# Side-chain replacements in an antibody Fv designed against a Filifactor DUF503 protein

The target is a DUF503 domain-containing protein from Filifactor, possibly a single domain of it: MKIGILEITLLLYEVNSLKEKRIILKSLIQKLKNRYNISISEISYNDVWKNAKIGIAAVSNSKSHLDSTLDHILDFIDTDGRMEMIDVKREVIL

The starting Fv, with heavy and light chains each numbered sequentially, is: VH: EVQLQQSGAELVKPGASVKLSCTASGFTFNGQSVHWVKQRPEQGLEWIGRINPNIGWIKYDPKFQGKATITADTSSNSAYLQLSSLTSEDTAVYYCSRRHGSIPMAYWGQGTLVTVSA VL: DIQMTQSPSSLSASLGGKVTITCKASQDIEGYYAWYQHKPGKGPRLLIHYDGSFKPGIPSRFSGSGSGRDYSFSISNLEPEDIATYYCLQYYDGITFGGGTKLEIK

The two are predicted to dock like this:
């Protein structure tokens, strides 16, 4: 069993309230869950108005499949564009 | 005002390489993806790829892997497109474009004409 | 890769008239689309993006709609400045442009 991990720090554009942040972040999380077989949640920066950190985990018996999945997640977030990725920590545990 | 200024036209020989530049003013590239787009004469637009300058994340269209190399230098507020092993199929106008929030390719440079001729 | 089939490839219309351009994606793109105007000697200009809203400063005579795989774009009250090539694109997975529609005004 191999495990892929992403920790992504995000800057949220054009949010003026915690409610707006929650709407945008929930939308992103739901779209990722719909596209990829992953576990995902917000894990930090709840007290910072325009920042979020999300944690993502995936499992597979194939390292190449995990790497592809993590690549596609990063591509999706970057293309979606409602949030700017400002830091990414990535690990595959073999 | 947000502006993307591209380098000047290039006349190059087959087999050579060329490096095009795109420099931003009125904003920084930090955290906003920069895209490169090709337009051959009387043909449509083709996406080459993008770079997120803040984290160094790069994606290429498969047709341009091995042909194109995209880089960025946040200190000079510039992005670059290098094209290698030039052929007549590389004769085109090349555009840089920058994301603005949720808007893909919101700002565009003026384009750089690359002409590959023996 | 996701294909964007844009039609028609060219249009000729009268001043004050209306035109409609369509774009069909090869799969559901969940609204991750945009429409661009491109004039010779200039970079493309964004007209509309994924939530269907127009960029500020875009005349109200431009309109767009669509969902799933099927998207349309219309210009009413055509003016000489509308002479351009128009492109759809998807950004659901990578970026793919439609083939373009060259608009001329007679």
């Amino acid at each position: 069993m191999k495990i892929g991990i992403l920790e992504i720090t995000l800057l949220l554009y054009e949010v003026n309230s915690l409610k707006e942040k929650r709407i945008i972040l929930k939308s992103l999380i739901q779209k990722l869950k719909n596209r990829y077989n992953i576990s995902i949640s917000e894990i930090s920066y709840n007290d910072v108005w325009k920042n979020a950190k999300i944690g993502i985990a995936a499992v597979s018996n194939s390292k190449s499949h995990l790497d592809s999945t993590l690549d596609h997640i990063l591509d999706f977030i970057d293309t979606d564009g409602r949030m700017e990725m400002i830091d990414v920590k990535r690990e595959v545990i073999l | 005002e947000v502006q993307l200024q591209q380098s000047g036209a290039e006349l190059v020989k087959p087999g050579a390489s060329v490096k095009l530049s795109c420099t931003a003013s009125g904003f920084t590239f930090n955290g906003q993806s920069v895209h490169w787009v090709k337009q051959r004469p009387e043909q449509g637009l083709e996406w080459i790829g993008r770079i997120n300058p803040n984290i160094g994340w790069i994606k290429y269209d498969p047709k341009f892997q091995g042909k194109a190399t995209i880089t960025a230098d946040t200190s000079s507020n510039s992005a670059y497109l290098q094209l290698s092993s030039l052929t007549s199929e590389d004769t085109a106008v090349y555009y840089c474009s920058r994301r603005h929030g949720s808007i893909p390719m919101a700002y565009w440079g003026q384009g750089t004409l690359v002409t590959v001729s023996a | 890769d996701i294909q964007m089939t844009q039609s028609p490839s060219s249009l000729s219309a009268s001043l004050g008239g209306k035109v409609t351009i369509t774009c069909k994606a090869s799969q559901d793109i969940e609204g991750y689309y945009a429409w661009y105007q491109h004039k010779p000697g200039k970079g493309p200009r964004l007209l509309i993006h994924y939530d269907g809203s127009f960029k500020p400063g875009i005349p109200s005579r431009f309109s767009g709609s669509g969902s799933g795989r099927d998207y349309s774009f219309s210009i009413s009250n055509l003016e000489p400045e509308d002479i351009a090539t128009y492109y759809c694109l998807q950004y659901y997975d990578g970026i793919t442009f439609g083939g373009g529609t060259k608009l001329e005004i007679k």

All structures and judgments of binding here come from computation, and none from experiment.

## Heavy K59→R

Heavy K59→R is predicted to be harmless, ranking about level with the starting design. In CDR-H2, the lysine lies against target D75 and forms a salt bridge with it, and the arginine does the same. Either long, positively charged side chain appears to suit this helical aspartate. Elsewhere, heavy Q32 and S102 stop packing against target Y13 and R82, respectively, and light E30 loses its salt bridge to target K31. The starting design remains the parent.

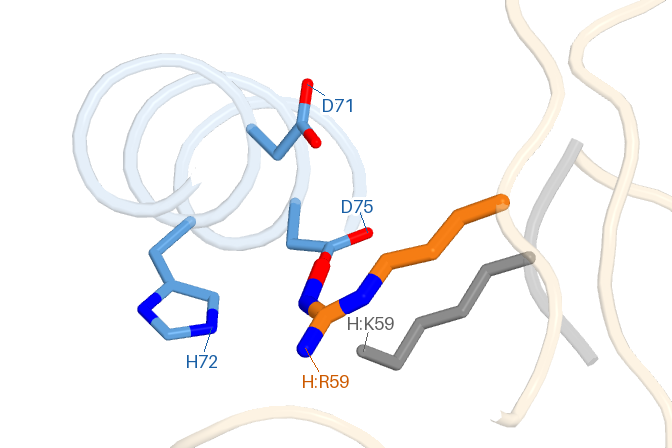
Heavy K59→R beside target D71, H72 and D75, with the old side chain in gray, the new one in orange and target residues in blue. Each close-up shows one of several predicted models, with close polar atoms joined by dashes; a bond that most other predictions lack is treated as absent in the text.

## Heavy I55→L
....
▶ Work item
All lines from the one holding "Heavy K59→R beside" through the end of the entries need to be given again exactly. Leave out the others.

▶ Written response
Heavy K59→R beside target D71, H72 and D75, with the old side chain in gray, the new one in orange and target residues in blue. Each close-up shows one of several predicted models, with close polar atoms joined by dashes; a bond that most other predictions lack is treated as absent in the text.

## Heavy I55→L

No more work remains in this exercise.